I thought about that night many times through the following fall and winter. I wondered what would have happened if I would have tried something, made some kind of move to show that I was interested in... in what? The thoughts were incoherent in my own head. I didn't want to pursue a tryst or affair with Jessica, right? Even voicing the idea silently in my mind sounded absurd. But I couldn't stop thinking about it. The warmth of her body next to mine, the way she breathed as we watched the sex scenes of the movie together. I played it over and over in my head, trying to figure out why I was lingering on what was on the surface nothing more than an innocent get together. I spent as much time wondering whether she felt something, too, or if I was just driving myself crazy over nothing. Either way, I was more anxious then ever for the retreat week to come.

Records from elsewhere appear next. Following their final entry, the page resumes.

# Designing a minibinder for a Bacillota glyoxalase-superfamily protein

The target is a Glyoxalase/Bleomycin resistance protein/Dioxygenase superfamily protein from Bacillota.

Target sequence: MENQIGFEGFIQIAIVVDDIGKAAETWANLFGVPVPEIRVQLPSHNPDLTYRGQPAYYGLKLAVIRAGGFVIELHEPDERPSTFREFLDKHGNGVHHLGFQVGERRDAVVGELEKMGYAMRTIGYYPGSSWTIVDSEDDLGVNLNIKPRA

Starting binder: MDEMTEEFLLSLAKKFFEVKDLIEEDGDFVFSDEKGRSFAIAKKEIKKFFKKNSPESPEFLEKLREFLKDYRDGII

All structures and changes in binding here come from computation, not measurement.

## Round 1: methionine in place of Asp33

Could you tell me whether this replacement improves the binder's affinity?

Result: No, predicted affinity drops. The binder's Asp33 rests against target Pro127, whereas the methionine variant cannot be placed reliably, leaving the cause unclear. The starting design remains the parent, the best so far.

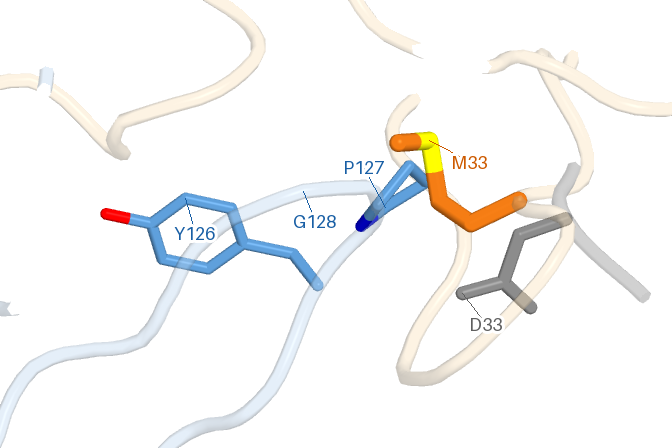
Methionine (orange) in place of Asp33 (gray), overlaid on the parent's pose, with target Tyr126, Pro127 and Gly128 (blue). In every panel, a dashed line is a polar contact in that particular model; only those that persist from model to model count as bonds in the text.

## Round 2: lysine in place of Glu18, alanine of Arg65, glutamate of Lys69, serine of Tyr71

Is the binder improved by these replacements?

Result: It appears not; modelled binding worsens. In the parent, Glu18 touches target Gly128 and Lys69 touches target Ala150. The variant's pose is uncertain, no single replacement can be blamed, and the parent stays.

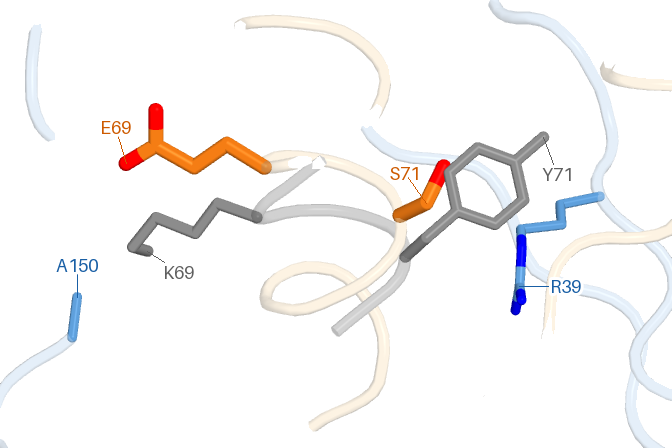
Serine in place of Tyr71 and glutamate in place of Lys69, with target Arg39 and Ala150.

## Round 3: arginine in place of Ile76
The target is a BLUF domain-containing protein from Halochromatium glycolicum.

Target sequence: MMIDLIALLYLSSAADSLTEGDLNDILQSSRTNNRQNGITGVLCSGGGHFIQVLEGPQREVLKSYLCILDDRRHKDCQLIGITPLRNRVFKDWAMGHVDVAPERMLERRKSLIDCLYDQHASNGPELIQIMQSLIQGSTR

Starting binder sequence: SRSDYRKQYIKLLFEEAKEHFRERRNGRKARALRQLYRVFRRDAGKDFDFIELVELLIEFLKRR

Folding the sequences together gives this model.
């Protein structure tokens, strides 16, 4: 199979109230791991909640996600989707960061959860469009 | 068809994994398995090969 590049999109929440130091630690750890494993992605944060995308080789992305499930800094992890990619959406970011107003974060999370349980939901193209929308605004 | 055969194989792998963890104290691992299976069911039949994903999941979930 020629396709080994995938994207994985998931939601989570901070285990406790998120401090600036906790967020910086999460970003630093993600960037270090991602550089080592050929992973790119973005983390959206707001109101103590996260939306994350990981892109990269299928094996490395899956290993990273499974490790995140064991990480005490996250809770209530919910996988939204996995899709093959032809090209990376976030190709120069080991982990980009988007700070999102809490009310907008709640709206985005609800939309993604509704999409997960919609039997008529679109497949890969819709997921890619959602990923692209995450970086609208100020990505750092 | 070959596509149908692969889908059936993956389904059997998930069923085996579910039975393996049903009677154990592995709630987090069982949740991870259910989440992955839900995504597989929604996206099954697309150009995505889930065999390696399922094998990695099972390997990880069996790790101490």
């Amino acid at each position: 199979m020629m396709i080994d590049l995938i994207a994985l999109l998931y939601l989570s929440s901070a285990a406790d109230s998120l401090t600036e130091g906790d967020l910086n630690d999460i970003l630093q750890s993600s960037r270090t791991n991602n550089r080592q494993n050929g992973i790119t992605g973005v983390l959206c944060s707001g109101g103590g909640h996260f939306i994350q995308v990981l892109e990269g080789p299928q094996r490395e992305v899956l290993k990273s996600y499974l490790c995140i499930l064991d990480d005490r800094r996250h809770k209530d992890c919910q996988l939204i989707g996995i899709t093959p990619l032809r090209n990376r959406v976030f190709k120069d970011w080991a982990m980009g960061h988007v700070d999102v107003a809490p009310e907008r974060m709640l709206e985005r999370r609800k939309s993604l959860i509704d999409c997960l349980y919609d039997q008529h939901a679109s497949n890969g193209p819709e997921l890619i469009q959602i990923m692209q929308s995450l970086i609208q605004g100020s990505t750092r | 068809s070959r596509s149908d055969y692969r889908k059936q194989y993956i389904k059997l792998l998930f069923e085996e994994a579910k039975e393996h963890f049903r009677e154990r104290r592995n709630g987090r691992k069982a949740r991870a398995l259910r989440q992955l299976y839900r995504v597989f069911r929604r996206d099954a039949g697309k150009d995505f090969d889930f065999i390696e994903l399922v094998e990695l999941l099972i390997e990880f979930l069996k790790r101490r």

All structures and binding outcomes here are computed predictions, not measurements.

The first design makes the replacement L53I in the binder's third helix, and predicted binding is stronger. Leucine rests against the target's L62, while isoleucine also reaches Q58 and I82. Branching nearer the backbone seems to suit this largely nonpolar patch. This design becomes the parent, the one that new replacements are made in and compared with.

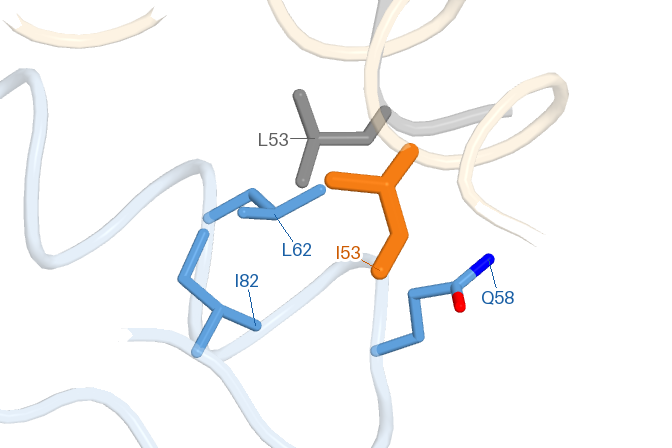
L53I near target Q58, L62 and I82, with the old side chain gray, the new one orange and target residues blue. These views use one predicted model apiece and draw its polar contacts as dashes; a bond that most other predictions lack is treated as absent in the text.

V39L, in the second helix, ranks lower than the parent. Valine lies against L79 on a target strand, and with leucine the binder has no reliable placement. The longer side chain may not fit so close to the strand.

Then the pandemic hit. We saw plenty of Jessica and Craig, but almost always as a group. We had nervous dinners on each other's back decks while the kids played outside. The company retreat still happened (of course it did) but it was moved to Zoom so instead of having time alone, Jessica and I each spent the week wrangling kids to try to avoid disrupting the endless conference calls. Even after the vaccines came the retreat stayed on Zoom for the next year and I began to despair that those weeks -- what I referred to in my imagination as my weeks with Jessica -- would never return.